On the south aisle of the basilica of Marie Madeleine at Vézelay in Burgundy is an exceptional carved capital often referred to as the Mystic Mill. The depiction of two male figures, one pouring grain into a mill and the other receiving the processed flour into a sack is unique in Romanesque sculpture and does not appear to depict any Biblical or hagiographical episode.

A clue to the identity of the two figures is to be found in a stained glass window at the abbey of Saint Denis, created around 1140 and therefore roughly contemporaneous with the Vézelay capital. Two figures carrying sacks over their shoulders are approaching a man turning the wheel of a mill. The inscriptions around the window identify the latter as Saint Paul and one of the two sack carriers as Moses.

This identification helps unlock the key to understanding the image of the capital as  an allegory of the transformation of the Old Law, represented by the coarse grain, into the New Law symbolised by the fine processed flour.

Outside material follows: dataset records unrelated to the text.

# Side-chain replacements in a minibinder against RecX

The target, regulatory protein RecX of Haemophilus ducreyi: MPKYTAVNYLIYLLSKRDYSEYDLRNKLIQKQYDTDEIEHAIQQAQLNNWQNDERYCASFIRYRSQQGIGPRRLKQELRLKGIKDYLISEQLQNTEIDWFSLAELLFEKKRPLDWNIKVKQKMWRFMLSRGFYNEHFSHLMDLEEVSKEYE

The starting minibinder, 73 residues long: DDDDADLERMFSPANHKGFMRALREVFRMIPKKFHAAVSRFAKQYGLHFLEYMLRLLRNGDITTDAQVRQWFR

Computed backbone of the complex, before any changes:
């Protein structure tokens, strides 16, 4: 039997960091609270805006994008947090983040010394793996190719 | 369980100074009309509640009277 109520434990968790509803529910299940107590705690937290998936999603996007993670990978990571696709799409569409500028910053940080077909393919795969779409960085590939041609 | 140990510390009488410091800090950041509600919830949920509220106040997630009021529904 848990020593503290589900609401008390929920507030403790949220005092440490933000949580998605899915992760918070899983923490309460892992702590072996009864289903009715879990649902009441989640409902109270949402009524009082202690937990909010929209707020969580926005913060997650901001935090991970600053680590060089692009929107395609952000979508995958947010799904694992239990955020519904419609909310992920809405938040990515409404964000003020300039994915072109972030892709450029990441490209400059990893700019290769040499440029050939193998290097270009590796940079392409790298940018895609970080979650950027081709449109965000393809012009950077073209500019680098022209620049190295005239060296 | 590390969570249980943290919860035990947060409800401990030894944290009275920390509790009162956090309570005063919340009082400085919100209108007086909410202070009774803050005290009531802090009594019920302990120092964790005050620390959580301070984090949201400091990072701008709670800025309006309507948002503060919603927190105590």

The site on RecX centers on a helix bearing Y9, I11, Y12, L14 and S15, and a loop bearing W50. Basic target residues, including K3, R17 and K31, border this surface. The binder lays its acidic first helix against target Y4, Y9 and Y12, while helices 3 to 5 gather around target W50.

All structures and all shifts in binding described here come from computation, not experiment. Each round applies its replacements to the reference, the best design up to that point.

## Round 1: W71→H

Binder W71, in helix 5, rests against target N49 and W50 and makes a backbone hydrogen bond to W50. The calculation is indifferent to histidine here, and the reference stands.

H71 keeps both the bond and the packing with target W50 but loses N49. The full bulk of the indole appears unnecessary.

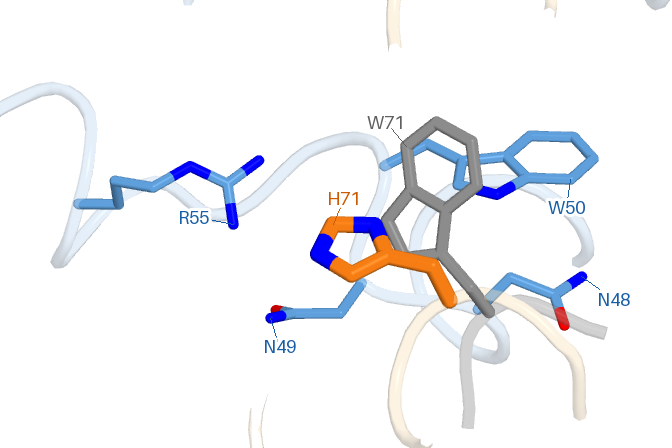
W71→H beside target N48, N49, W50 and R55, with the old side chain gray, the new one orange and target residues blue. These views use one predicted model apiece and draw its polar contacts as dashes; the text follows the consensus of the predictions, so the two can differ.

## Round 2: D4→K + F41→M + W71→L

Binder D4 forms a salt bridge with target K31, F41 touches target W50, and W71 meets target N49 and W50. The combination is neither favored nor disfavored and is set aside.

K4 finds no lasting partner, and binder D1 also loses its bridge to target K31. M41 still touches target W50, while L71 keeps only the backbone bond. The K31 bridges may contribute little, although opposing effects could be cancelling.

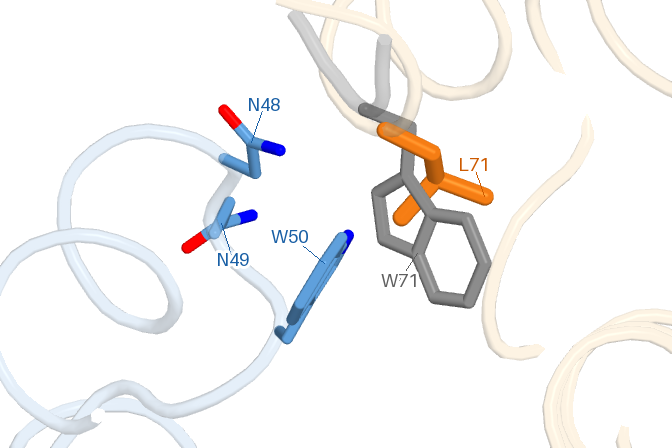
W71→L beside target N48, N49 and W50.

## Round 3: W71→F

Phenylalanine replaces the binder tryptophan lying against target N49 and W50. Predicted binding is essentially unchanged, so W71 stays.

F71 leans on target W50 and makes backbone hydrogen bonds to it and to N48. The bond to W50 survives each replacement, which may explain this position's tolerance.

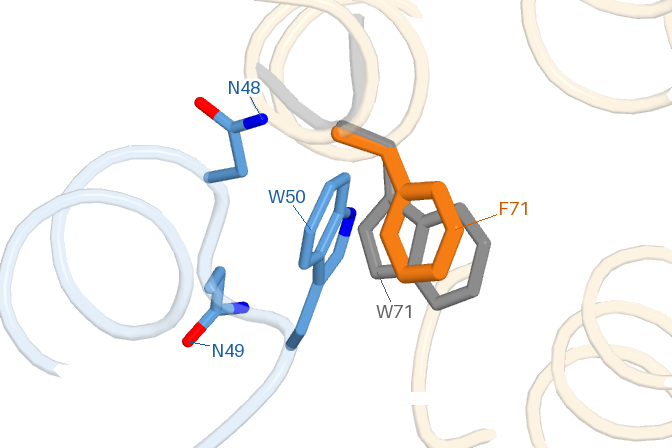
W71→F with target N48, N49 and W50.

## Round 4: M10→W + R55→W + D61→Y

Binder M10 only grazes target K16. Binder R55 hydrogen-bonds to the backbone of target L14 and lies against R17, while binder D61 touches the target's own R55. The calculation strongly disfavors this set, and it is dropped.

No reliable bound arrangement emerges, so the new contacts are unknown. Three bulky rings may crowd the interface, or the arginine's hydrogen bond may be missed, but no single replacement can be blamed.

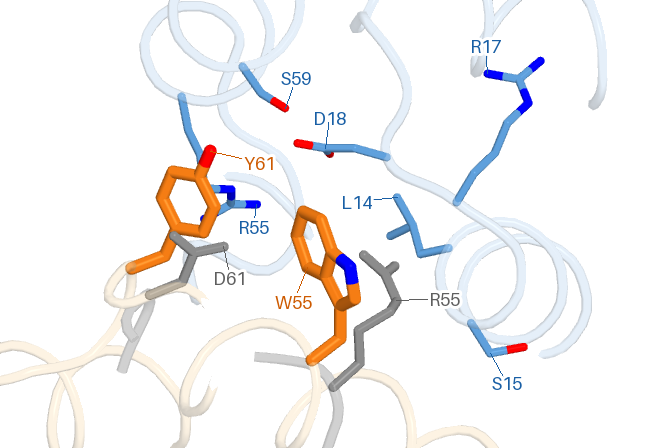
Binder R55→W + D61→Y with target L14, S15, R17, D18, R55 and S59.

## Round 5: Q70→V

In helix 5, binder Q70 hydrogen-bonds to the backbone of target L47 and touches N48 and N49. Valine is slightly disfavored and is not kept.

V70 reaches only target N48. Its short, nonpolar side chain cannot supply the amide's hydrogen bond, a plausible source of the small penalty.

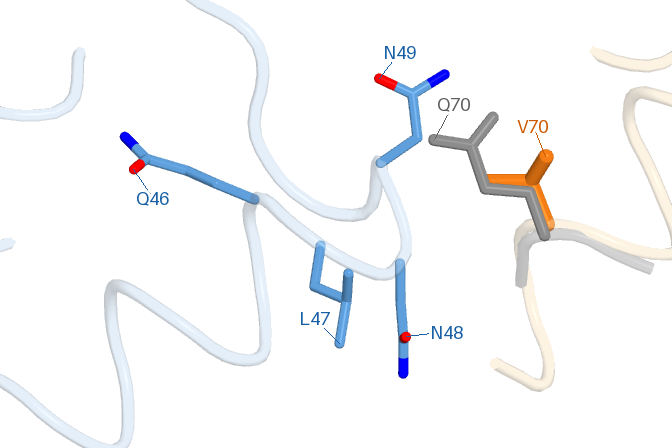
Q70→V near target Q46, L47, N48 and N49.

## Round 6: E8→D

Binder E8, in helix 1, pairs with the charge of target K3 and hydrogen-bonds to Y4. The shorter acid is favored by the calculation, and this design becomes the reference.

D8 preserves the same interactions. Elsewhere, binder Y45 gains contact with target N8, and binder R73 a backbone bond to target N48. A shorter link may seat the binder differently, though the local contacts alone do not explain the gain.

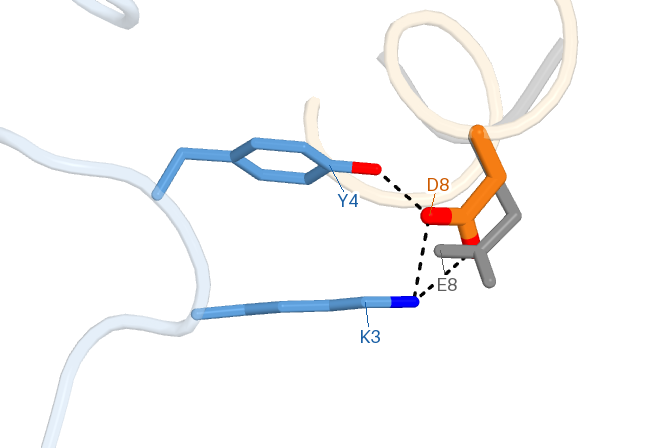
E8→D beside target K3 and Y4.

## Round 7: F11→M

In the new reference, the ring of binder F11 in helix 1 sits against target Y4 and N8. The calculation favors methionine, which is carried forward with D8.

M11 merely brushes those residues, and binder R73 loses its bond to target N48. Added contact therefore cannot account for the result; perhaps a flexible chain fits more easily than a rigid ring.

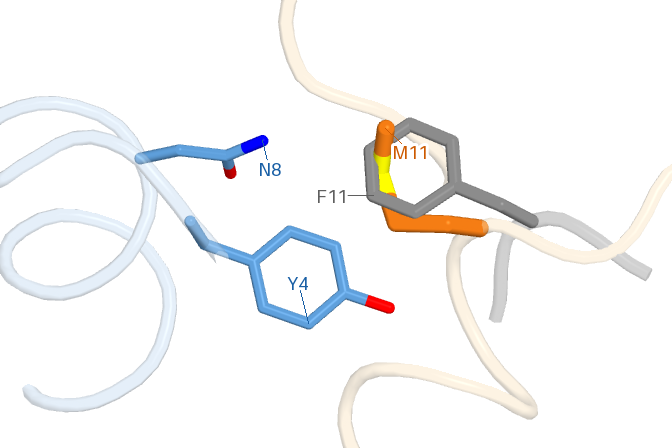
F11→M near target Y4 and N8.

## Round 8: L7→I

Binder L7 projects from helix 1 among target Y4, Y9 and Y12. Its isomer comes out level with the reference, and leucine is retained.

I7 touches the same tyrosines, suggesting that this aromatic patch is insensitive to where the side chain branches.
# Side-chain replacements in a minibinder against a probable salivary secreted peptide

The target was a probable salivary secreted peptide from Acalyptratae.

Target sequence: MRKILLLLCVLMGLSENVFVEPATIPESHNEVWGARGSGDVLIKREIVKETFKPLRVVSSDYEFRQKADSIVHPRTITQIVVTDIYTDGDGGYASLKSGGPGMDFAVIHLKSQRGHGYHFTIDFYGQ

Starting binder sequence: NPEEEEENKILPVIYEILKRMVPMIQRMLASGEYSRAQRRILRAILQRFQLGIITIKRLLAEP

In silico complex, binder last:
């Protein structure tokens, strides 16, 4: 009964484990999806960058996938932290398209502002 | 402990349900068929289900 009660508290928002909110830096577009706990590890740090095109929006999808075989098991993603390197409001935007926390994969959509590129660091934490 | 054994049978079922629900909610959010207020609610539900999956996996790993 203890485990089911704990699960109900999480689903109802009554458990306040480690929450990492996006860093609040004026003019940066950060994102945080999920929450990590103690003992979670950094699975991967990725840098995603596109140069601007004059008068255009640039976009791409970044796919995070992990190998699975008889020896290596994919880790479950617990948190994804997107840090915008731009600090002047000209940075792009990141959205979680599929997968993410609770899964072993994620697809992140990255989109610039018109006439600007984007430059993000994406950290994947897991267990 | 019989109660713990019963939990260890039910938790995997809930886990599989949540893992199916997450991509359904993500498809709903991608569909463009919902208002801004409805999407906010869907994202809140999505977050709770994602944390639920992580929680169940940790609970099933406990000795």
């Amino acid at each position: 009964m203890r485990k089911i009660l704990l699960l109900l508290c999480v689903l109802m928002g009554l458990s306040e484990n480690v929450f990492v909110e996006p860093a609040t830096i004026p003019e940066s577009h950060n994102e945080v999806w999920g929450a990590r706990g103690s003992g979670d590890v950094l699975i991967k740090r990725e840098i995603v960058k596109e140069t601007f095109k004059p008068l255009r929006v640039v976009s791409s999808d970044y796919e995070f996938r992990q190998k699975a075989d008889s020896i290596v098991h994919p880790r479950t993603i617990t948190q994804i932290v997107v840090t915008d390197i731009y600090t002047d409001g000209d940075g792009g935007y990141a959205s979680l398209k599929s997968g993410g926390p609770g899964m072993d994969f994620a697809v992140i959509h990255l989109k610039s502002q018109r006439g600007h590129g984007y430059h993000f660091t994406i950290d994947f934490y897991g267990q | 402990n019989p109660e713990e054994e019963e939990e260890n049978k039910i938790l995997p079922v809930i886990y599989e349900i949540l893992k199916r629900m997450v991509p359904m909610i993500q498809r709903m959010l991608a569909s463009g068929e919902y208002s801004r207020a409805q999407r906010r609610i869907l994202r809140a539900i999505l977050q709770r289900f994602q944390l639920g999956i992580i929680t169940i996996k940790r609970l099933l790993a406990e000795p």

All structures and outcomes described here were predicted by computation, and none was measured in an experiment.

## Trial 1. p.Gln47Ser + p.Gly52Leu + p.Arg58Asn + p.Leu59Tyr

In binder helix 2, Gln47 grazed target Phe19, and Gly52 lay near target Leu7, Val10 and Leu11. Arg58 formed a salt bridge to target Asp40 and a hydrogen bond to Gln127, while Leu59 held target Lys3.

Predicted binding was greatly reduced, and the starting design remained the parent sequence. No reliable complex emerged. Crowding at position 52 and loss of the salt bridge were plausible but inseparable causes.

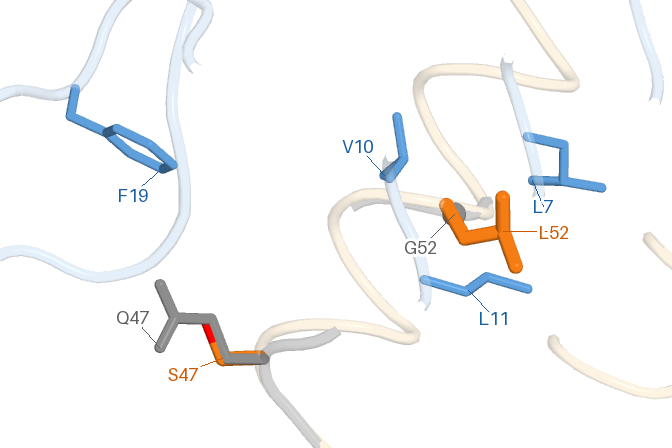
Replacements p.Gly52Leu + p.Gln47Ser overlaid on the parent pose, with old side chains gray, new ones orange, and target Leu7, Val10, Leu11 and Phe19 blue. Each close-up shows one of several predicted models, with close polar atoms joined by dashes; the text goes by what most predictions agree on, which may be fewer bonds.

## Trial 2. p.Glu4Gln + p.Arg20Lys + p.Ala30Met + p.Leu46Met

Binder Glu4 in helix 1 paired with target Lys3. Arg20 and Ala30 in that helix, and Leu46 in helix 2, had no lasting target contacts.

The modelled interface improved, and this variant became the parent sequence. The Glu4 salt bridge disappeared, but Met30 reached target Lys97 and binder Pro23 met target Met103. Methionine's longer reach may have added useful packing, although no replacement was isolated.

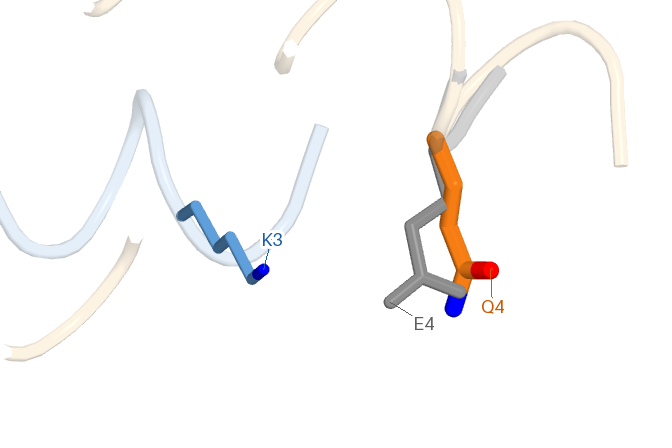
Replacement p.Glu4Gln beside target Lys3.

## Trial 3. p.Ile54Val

This is confirmed by the cross within the mill wheel which functions as both the mill’s transformative process while simultaneously denoting Christ’s Passion on the Cross. In this way, the crucifixion is equated with mechanism of the mill and thus the instrument which converts the Old Law whereby Man was doomed by sin to Death and the New Law whereby Man, redeemed by the Passion, obtains the promise of Eternal life.

Significantly, this is the theme of Paul’s Epistle to the Romans. The image holds further subtleties in the respective clothing of the two figures.

Mystic Mill, Marie Madeleine Vézelay

The theme of Redemption as a liberation is continued by Moses’ short tunic which implies his status as a slave contrasted with Paul’s toga which casts him as a free citizen. Added to this are the shoes worn by Moses denoting his status as earthbound in contrast to Paul’s bare feet, suggestive of lightness, air and flight. This opposition was derived from a symbolism found elsewhere in Romanesque art to indicate a movement from one state to another.

There was also additional meaning relating to the sacks carried by the two men which combined all these elements. In a tradition which arose from an exegetical analysis of the Genesis story of Joseph leaving wheat sacks for his brothers, which upon opening were found to contain silver, Bernard of Clairvaux’s sermon for the Epiphany declared, “Behold that God, the Father has sent down to earth like a sack filled with his pity: a sack, I say, torn by the Passion in order to spread that which is hidden within, our ransome; a sack in truth, small perhaps but full.”

Sources and Biblio: Zink Michel. Moulin mystique. À propos d’un chapiteau de Vézelay : figures allégoriques dans la prédication et dans l’iconographie romanes. In: Annales. Économies, Sociétés, Civilisations. 31ᵉ année, N. 3, 1976. pp. 481-488.